Elia no dejaba de mirar al horizonte, ni un solo día dejaba de asomarse más allá de lo alto de la colina. Seguía sin verse ningún indicio, nada que indicase que algo podía cambiar. El otoño había llegado con ganas de vestirse de su nombre, con el viento y la lluvia como armas, con el gris y el amarillo por bandera.
Hacía ya todo un año que aguardaba en aquella cabaña alejada de todo, esperando una señal que no sabía si llegaría, que no sabía si podría reconocer. El Viejo Malik la había obligado a marchar hasta allí. Estaba en el fin del mundo, aguardando una señal para volver. Nada había ocurrido aún. Y ella, cada mañana, subía la colina y se asomaba al abismo, sin resultado, sin esperanza.
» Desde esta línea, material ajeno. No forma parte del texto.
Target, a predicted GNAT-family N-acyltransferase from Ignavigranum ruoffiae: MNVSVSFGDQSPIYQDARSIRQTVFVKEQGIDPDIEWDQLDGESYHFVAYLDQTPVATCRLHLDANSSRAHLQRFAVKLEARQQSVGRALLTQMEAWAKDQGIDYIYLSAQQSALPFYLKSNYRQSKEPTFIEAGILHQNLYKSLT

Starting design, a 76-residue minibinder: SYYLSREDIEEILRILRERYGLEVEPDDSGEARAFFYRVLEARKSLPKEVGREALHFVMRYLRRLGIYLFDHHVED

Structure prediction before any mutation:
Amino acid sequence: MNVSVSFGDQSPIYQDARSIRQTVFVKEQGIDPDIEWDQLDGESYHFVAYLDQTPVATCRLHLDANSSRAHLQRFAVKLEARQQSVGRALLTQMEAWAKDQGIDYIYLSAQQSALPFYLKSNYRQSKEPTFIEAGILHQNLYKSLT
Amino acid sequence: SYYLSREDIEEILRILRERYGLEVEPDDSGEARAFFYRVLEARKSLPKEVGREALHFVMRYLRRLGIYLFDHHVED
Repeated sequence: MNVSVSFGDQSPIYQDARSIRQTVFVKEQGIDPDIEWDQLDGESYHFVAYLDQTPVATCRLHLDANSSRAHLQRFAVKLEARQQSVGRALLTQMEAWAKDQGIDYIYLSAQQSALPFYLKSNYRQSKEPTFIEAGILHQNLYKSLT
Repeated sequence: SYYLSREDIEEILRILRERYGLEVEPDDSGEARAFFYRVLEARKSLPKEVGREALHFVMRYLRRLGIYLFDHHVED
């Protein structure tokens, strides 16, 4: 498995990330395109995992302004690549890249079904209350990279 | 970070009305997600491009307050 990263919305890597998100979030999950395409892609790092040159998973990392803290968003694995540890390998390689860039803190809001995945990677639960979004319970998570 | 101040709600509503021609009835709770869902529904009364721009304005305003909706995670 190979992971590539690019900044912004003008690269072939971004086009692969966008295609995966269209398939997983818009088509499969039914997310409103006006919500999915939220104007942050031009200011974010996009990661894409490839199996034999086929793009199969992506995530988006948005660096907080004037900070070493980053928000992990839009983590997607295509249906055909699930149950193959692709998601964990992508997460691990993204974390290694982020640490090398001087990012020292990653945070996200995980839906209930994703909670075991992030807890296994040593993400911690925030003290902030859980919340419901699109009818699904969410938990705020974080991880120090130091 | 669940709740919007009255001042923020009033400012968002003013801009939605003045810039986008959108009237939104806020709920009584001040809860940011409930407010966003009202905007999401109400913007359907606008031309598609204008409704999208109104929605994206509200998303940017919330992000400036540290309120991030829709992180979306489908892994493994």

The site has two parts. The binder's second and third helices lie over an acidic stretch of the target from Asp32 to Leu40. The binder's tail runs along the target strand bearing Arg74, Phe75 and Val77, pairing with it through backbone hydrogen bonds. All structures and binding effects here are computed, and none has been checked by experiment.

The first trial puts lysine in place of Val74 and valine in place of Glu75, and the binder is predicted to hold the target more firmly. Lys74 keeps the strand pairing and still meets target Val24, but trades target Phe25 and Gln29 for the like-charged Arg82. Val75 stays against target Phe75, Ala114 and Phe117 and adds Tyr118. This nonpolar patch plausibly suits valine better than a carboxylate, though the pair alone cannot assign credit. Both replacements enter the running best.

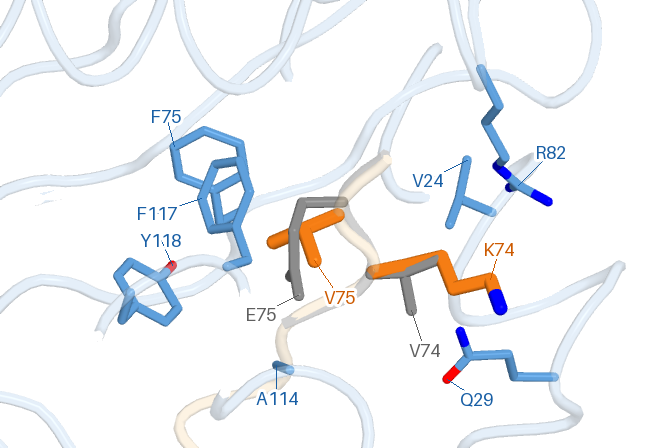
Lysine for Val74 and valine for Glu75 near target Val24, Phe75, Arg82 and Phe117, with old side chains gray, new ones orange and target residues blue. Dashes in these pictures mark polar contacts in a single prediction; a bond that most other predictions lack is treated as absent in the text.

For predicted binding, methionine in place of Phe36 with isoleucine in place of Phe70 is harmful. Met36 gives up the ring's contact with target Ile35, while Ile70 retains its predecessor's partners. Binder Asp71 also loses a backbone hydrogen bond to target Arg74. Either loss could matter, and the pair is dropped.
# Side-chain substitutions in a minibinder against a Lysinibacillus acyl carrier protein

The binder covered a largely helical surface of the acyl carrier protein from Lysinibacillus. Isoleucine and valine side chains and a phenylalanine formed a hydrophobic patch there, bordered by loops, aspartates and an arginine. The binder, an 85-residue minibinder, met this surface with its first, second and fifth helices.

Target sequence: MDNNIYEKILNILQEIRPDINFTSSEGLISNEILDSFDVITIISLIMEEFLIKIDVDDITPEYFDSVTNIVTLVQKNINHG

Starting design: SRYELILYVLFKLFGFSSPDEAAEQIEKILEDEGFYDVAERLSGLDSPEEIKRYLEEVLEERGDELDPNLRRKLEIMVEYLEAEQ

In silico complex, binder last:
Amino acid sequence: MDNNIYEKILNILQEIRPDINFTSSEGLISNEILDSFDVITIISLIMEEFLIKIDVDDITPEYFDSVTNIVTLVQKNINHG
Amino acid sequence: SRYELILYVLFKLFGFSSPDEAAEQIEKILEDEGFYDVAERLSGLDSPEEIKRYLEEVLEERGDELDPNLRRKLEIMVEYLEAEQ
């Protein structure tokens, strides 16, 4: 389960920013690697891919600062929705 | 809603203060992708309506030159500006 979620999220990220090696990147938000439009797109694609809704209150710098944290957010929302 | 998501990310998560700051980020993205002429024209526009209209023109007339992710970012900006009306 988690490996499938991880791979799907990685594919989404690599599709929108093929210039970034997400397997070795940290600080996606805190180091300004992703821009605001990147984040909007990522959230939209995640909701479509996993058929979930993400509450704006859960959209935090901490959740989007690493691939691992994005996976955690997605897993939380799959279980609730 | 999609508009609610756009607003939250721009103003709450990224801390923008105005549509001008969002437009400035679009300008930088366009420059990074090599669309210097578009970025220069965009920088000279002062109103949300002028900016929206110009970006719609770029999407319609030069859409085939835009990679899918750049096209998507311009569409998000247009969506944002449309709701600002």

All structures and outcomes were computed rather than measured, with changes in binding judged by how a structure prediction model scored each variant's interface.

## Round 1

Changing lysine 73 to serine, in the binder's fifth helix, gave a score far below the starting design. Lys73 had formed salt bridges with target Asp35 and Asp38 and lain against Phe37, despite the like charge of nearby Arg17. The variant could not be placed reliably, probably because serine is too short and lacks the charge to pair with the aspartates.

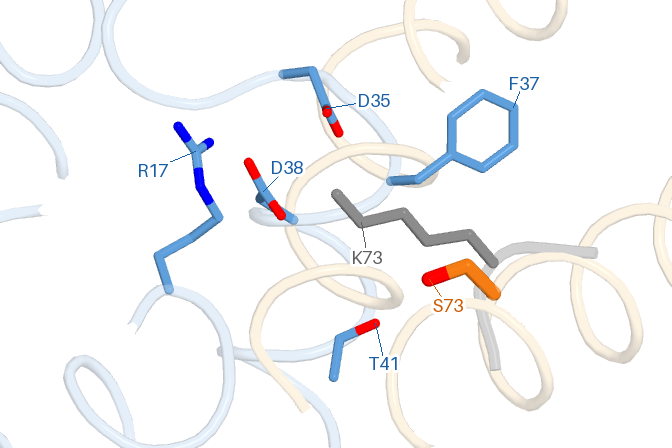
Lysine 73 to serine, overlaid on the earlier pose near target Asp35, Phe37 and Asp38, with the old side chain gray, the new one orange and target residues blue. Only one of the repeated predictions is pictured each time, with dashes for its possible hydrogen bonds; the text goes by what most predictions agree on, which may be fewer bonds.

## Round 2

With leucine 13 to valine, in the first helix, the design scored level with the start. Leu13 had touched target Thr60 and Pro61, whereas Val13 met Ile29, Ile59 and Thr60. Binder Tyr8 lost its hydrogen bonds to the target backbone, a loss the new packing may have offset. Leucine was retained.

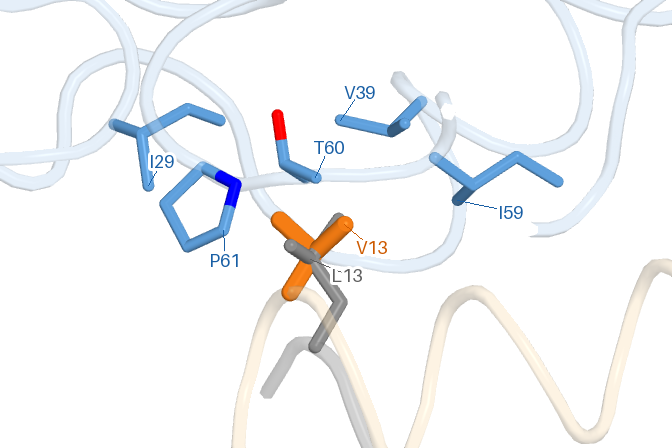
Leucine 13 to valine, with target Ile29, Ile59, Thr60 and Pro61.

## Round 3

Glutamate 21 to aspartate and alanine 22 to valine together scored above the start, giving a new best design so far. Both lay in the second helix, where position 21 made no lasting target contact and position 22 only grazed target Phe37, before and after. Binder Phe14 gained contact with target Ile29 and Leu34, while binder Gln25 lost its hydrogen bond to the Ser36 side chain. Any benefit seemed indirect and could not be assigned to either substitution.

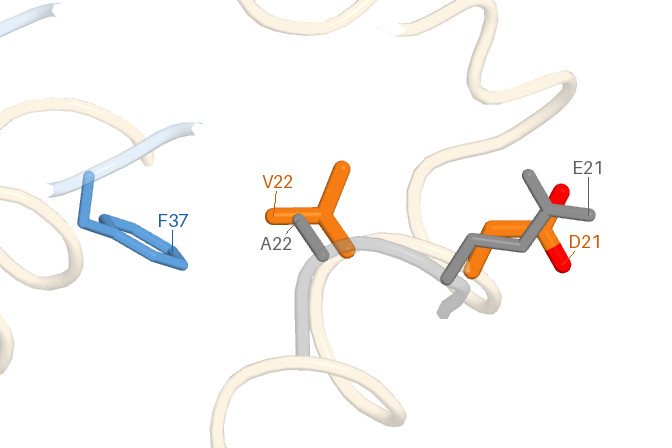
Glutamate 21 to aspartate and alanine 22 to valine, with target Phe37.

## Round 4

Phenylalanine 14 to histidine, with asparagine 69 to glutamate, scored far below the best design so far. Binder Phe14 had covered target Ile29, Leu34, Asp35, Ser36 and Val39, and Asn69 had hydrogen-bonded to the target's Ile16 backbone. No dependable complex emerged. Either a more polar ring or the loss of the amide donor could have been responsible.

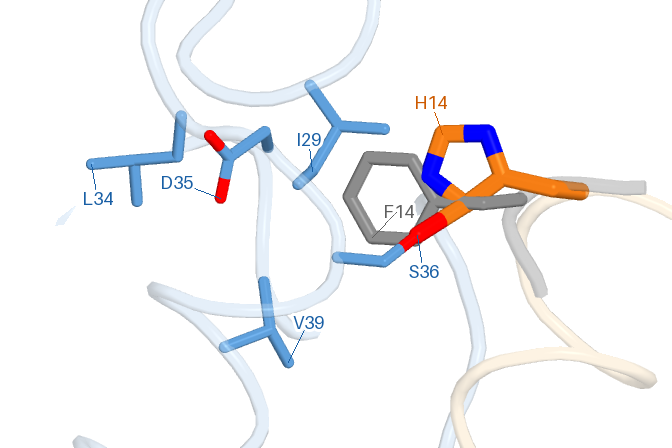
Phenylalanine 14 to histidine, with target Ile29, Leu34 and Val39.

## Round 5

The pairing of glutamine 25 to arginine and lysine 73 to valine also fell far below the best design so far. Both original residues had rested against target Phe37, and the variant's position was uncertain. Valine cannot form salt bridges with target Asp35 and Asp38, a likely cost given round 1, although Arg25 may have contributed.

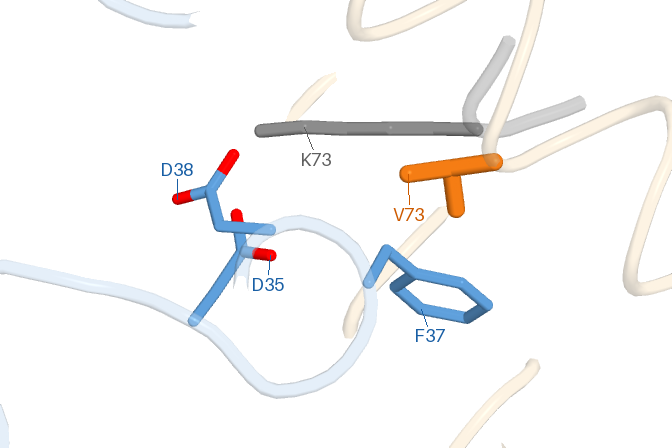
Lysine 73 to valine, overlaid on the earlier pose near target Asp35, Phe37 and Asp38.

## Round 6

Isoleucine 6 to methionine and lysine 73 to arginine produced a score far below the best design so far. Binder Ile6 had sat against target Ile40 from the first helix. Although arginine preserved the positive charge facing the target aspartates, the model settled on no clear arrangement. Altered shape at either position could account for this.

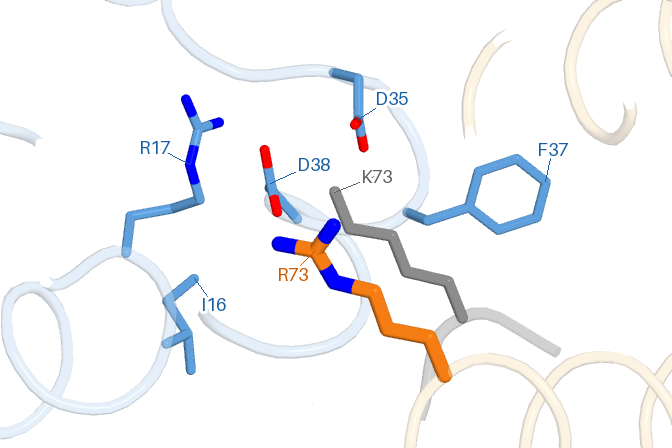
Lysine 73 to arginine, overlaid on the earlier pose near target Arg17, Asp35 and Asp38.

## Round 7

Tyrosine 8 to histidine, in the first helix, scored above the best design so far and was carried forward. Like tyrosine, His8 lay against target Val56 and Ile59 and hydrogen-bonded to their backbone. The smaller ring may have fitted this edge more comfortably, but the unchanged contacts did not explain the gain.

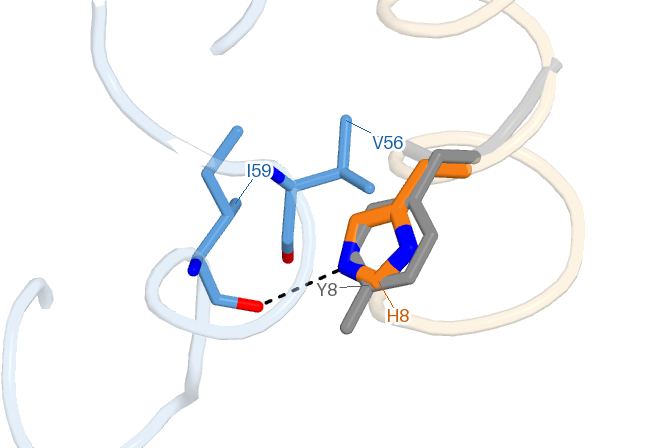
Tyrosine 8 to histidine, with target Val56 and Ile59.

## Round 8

La luz de la mañana era muy extraña desde que aquella pequeña luna acompañaba al sol en su paseo durante el día. Hacía varios años que estaba ahí, orgullosa y cambiante, su llegada había sido el comienzo de todo. Pensaba en aquella diminuta luna cuando lo notó, una corriente cálida y vital, un soplo de aire fresco, un susurro revoltoso, un hormigueo... Y lo supo, supo que había llegado por fin el momento de volver y hacer que todo cambiase de nuevo, esta vez para bien.